Evde "ot" olmaktan biraz olsun kurtulmak için düşünürken bir “ot” yazısı yazdım. Düğmecik otundan söz ettim. Yazı aldı götürdü beni, “Laf lafı açtı.” misali, sünnet konusunda da oynattık kalemi.
“Çay içinde ot bitmiş
Kuzular yayılsın diye
Ali'm de kakül kestirmiş
Kızlar bayılsın diye”
Bu halk türküsünü dinleyince aklıma çocukluğumda eve düğmecik otu taşıdığım günler geldi.
Kızlar bayılsın diye kakül falan kestirmedik; ama tarlalardan, tırmanlardan eve eşeklerle çok ot getirdik.
Nedir “ot” dediğin? Kırlarda, tarlalarda büyüyen küçük, yeşil bitkiler. Gerçek anlamı bu. Bir de insanlara yakıştırılan mecaz anlamı var. “Ot gibi adam” ya da “Ot gibi yaşıyor.” dediğimizde o kişinin dünyadaki nimetlerden yararlanmayan, sosyal yönü zayıf olan biri olduğu aklımıza gelir. Bazen bilgisiz insanlar için de kullanılır. Üretmeyen, etliye sütlüye karışmayan, dünyadan haberi olmayanlar için söylenir bu deyim.
Gerçek anlamda “ot” ise bazı hayvanların en çok sevdiği yiyeceğidir.
“Ağılda bir oğlak doğunca derede ot biter.”
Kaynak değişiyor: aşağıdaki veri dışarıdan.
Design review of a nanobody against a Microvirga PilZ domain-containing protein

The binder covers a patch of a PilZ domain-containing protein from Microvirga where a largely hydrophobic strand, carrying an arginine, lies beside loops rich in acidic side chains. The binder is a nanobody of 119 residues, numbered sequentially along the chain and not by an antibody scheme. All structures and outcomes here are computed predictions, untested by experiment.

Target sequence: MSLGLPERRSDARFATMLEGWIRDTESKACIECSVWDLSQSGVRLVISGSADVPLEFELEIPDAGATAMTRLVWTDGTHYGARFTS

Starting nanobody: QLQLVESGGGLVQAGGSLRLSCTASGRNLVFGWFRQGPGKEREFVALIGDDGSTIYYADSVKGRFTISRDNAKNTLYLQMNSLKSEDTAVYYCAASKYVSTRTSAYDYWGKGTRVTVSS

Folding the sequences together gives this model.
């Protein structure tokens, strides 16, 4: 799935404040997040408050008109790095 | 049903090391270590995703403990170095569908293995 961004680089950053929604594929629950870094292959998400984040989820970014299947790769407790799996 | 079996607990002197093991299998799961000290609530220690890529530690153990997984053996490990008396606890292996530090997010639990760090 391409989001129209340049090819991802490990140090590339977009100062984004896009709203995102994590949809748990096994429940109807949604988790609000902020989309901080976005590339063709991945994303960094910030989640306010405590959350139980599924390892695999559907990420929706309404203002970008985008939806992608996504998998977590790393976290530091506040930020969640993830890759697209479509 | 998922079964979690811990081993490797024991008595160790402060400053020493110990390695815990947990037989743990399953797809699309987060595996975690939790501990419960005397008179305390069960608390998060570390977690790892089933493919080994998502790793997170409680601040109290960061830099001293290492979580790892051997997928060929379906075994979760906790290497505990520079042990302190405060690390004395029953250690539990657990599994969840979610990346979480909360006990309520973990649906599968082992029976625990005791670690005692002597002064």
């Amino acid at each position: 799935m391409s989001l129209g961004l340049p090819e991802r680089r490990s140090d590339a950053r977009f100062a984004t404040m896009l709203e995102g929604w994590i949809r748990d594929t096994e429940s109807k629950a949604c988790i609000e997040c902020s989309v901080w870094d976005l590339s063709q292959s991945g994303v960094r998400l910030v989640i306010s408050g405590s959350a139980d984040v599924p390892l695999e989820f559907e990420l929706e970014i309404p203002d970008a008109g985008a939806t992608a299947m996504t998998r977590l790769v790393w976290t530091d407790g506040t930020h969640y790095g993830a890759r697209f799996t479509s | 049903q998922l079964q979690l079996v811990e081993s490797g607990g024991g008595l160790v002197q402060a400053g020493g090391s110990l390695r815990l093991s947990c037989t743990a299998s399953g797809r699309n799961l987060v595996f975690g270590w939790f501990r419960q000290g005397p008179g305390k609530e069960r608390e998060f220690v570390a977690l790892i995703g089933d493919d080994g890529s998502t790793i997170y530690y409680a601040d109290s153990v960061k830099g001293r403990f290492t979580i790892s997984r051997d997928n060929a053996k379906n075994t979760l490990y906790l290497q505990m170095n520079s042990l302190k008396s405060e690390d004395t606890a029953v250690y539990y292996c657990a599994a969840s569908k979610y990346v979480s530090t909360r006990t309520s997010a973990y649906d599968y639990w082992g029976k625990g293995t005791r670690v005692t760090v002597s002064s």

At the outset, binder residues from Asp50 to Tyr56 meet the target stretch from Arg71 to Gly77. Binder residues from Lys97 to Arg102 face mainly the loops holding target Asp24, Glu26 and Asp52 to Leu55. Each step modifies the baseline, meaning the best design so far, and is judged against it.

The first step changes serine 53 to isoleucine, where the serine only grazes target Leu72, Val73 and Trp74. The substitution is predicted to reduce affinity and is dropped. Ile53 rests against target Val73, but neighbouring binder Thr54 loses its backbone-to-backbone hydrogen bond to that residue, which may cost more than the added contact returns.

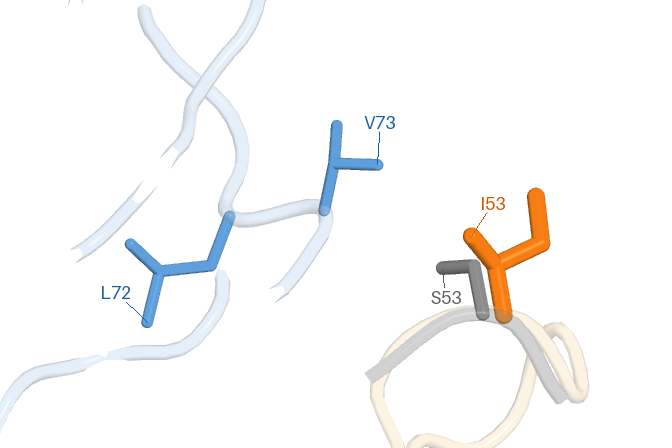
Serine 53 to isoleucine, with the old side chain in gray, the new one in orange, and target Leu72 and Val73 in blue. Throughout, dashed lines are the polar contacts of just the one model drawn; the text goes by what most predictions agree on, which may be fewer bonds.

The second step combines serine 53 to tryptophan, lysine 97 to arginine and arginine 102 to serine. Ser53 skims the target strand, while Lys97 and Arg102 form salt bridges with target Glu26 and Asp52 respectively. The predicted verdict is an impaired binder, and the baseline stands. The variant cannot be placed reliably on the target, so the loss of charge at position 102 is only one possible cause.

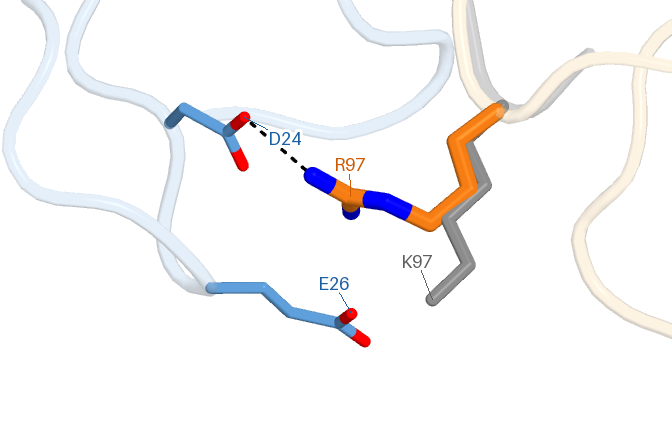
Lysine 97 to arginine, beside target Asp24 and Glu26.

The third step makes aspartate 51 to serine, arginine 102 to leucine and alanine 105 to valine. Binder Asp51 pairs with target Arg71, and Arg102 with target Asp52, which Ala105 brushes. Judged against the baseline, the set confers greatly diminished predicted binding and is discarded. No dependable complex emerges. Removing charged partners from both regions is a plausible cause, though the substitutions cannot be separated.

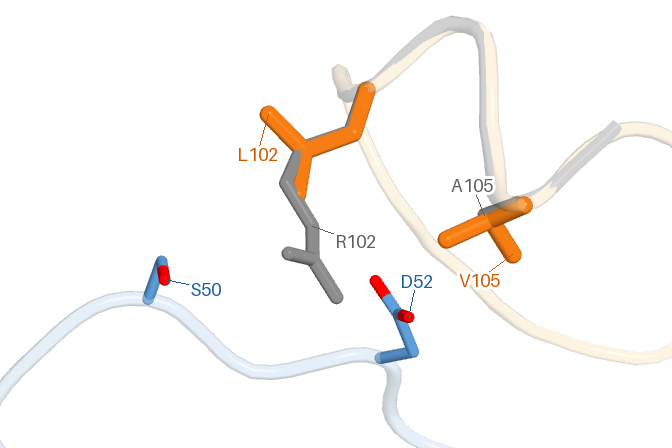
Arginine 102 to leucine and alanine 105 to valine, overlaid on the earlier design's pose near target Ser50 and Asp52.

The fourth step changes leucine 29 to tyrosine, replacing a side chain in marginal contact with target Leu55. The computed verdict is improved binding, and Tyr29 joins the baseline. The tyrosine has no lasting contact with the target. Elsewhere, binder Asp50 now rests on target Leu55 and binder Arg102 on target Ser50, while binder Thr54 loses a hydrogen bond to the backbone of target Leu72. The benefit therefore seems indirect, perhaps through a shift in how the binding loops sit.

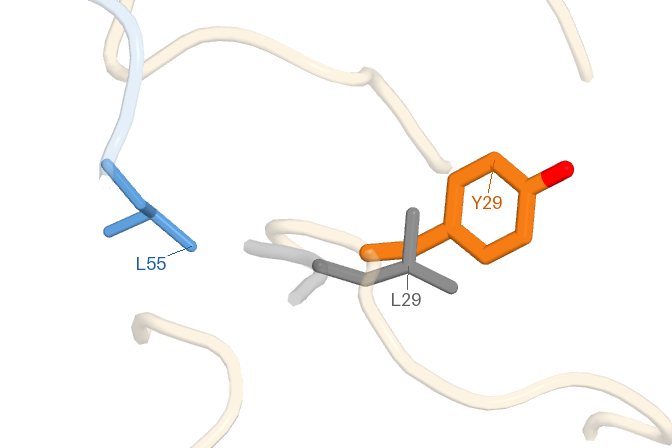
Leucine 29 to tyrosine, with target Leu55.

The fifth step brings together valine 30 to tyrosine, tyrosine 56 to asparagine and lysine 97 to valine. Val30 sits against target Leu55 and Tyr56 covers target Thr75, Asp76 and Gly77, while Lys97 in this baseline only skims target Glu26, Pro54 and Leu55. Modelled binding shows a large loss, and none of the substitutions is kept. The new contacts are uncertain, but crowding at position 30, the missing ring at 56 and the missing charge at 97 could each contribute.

İlgimi çekti bu söz. Kaşgarlı Mahmut söylemiş. Sözden çıkan anlam şu. Dünyaya gelen, varlık sahnesinde boy gösteren her canlı kısmetiyle gelir. Yeryüzündeki denge, doğanın dengesi; üzerinde yaşayan varlıkların gereksinimlerine göre oluşmuş. Doğru olan insanoğlunun bu dengeyi bozmamasıdır.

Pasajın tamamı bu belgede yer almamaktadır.